This regulation also raises a number of very important issues that have not been addressed by the government—again, perhaps Minister Ludwig would be kind enough to address these issues if he chooses to address the chamber—but that could have very serious consequences in this important portfolio area. These issues include: what is the effect of this regulation on those persons who are subject to the provisions of the Migration Legislation Amendment (Regional Processing and Other Measures) Act 2012, remembering that that amendment provided the minister with the discretion to determine that a person does not have to be taken to a regional processing country? Others issues it raises include an explanation of what criteria or conditions will prevent the bridging visa being granted by the public servant and an explanation of what criteria or conditions must be considered by the public servant prior to the granting of a bridging visa.

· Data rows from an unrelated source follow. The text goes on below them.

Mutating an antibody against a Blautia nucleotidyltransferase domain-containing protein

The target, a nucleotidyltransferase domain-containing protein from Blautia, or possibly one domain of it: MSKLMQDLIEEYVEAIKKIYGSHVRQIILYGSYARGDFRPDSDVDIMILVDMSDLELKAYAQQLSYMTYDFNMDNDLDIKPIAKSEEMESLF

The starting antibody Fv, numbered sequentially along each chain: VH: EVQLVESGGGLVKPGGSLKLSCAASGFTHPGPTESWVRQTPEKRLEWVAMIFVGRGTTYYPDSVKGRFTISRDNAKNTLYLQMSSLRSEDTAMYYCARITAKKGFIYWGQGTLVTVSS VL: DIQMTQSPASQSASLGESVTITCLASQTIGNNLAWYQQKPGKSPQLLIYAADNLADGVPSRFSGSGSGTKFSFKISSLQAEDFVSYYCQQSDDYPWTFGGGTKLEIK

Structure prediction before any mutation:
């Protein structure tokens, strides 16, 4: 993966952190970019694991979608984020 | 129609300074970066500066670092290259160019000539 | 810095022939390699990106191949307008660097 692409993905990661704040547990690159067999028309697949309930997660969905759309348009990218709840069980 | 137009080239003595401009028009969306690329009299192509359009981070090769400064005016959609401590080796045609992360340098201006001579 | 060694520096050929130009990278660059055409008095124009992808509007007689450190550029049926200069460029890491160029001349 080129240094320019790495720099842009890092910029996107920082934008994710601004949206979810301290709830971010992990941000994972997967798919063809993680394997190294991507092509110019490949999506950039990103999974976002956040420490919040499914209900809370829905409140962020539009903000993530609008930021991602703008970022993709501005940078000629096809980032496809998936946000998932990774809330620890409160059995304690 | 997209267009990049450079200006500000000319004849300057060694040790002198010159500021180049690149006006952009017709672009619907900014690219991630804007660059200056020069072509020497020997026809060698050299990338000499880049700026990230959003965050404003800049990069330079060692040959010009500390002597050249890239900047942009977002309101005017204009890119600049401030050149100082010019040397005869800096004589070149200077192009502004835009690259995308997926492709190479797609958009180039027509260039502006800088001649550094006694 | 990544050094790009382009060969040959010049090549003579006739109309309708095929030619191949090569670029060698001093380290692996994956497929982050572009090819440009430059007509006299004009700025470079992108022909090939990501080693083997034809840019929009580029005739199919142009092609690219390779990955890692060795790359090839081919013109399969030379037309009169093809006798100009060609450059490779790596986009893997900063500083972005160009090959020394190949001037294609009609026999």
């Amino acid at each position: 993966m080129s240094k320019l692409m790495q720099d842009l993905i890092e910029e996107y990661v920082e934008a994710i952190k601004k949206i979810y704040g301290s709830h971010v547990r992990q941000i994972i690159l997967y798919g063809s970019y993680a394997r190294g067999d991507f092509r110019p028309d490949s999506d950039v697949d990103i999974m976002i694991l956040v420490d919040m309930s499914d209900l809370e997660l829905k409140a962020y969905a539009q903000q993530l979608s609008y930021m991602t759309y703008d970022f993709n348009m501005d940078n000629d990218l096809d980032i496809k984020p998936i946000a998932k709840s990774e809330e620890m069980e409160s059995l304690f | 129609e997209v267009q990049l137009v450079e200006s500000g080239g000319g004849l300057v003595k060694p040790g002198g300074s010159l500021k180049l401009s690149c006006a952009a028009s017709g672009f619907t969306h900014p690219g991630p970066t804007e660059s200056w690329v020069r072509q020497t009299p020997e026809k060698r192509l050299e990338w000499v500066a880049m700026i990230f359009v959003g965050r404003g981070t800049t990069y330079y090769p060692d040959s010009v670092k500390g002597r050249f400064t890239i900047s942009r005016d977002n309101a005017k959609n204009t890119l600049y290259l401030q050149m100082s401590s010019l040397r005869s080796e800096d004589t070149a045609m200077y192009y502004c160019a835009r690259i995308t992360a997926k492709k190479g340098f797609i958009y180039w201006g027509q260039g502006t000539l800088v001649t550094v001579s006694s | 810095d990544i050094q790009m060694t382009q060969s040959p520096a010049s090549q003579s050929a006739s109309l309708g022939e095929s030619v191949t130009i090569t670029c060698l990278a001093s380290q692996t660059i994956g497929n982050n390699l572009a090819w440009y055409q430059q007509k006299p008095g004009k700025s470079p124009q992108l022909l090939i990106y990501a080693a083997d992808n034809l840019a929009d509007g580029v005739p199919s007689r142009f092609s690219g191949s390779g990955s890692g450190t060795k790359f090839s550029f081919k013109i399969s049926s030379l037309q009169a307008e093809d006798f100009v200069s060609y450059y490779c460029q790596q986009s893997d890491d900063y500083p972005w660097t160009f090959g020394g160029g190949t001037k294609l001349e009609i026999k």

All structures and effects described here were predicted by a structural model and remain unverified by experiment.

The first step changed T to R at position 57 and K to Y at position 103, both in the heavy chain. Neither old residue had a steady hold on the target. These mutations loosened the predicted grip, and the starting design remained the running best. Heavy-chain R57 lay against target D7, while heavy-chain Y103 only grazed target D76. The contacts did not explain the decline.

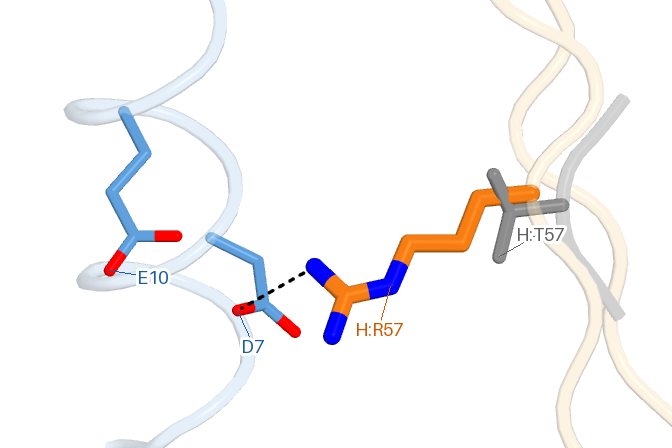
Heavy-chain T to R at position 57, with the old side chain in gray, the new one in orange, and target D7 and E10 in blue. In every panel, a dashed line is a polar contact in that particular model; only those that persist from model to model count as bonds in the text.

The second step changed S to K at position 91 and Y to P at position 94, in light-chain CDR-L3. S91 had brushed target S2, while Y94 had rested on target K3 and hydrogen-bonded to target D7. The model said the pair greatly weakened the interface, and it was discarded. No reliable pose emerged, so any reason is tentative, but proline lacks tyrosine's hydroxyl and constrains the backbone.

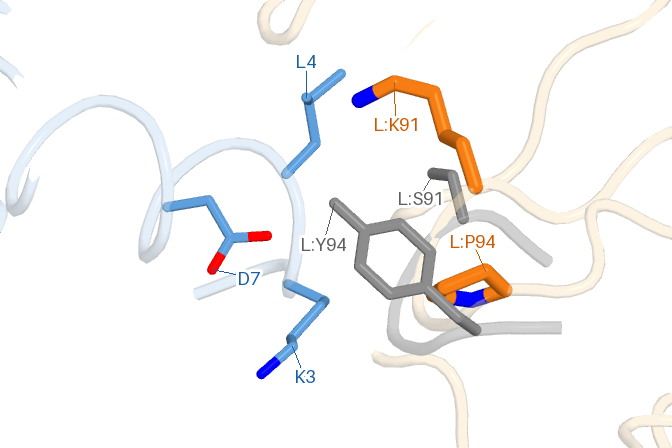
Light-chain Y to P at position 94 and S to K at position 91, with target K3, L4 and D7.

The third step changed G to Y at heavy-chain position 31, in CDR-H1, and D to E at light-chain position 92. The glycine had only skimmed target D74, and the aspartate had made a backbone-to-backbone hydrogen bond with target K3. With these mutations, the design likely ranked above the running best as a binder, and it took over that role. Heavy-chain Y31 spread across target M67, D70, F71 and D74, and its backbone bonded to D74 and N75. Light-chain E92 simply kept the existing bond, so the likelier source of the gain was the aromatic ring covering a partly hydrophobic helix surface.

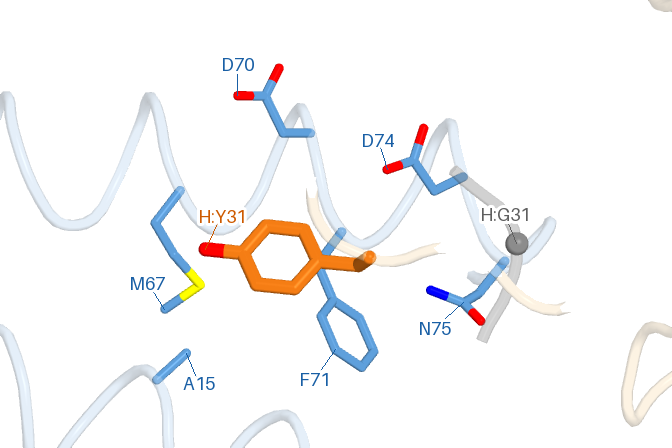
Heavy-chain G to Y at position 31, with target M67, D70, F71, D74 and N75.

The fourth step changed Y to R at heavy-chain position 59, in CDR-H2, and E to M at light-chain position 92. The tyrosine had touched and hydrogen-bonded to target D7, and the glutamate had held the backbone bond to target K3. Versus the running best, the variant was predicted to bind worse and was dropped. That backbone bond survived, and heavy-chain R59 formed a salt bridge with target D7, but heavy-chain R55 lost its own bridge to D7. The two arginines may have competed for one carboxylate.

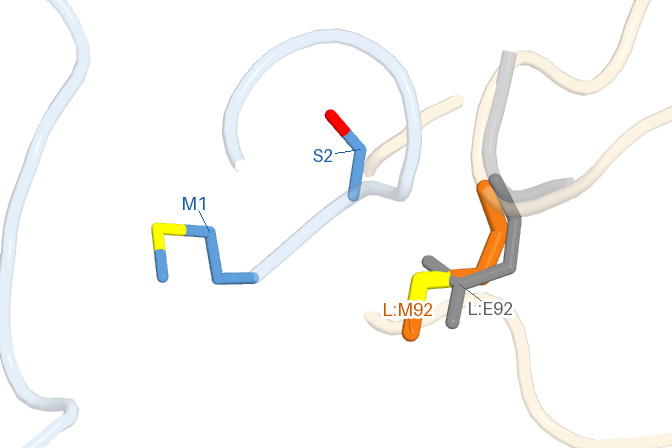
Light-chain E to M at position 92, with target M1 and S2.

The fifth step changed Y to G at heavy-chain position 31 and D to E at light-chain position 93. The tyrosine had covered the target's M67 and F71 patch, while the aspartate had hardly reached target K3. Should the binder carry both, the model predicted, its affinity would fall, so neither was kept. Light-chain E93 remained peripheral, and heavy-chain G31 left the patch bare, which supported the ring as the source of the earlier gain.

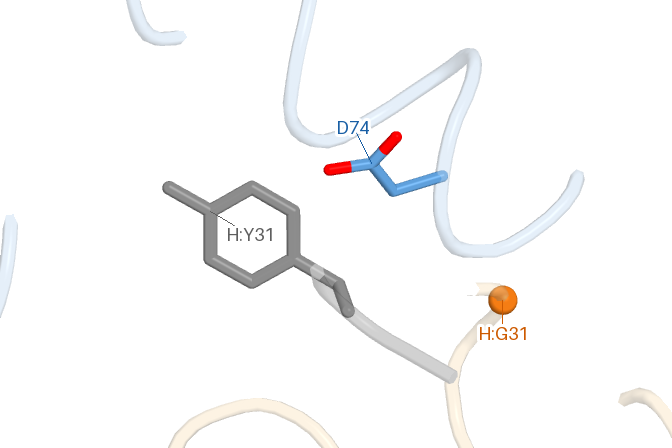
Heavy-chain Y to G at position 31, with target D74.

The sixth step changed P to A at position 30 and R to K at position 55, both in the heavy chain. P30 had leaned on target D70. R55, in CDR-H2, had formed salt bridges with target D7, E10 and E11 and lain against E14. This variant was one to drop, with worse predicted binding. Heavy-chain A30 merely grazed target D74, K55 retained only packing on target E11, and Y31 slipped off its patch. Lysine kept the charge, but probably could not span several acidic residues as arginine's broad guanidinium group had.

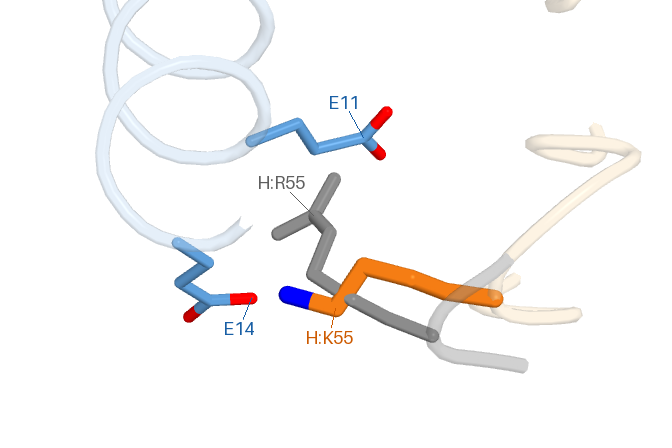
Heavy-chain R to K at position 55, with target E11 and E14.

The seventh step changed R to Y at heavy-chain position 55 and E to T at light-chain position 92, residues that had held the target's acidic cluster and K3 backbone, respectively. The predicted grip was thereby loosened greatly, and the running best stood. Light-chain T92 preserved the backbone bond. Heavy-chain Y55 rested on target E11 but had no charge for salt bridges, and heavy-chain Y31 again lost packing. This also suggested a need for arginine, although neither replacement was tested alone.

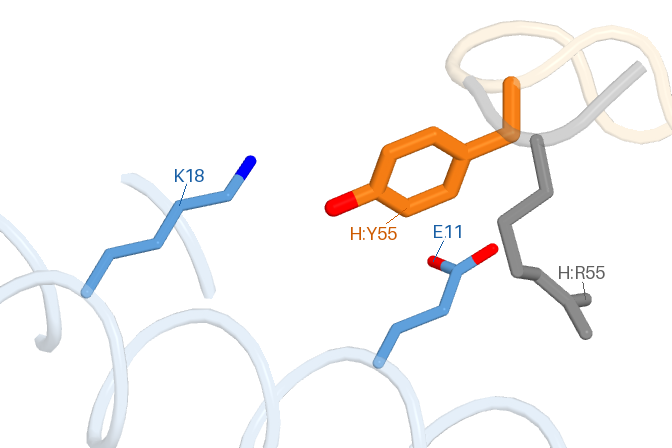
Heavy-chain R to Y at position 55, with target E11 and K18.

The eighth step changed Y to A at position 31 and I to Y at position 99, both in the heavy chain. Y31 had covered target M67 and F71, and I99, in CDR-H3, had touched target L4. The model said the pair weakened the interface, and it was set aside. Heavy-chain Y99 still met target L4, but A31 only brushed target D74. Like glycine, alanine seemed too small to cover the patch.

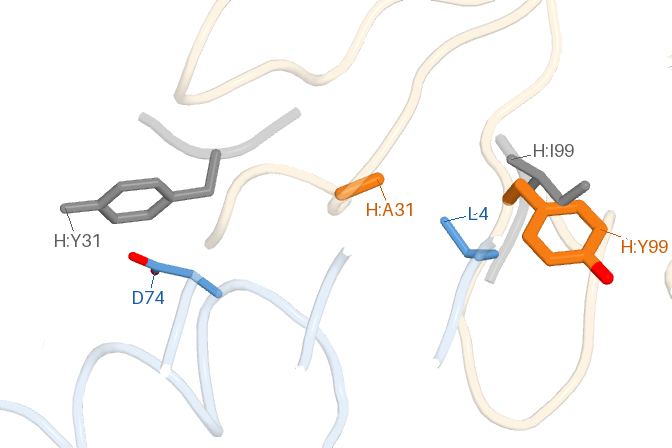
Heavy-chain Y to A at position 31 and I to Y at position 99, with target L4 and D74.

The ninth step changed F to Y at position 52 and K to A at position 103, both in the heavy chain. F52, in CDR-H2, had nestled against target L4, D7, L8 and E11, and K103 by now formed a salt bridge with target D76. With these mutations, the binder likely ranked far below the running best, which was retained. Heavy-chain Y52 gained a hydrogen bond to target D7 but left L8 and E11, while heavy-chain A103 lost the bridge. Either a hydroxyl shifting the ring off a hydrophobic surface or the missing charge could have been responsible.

Can the public servant actually refuse the grant of a bridging visa and, if so, why is the regulation expressed in terms of 'apply for and be given'? That is the current wording of that regulation: apply for and be given. What is the process undertaken prior to the granting of a bridging visa, or is this process merely an automatic rubber-stamp by a public servant once an application for a bridging visa is made? That therefore confirms exactly what the Sydney Morning Herald is currently saying in its article online, which is basically that asylum seekers are effectively here for good and allowed to live in the Australian community. Further, is the public servant able to grant a bridging visa to any person who arrived in Australia's excised offshore territory on or after 13 August 2012 and, if so, who?
I have to say that, for once, the press in their analysis have actually got it right. Minister Bowen, in making his further announcement today, has conceded that the detention network in Australia is now basically overwhelmed. This regulation shows that the government is desperate to keep as many people as possible out of detention as the cost pressures on the detention network escalate unsustainably. Perhaps this is the sole reason for the government bringing in this measure, because it will allow every IMA who has a BVE from the minister to apply for a bridging visa after that initial visa expires and have it granted by a public servant without reference back to the minister. A further visa will be granted automatically, subject to other provisions in the acts and regulations. However, every refusal of an application will open the door for endless appeals through the tribunals and eventually the courts, and it must be remembered that this will all be paid for by the Australian taxpayer.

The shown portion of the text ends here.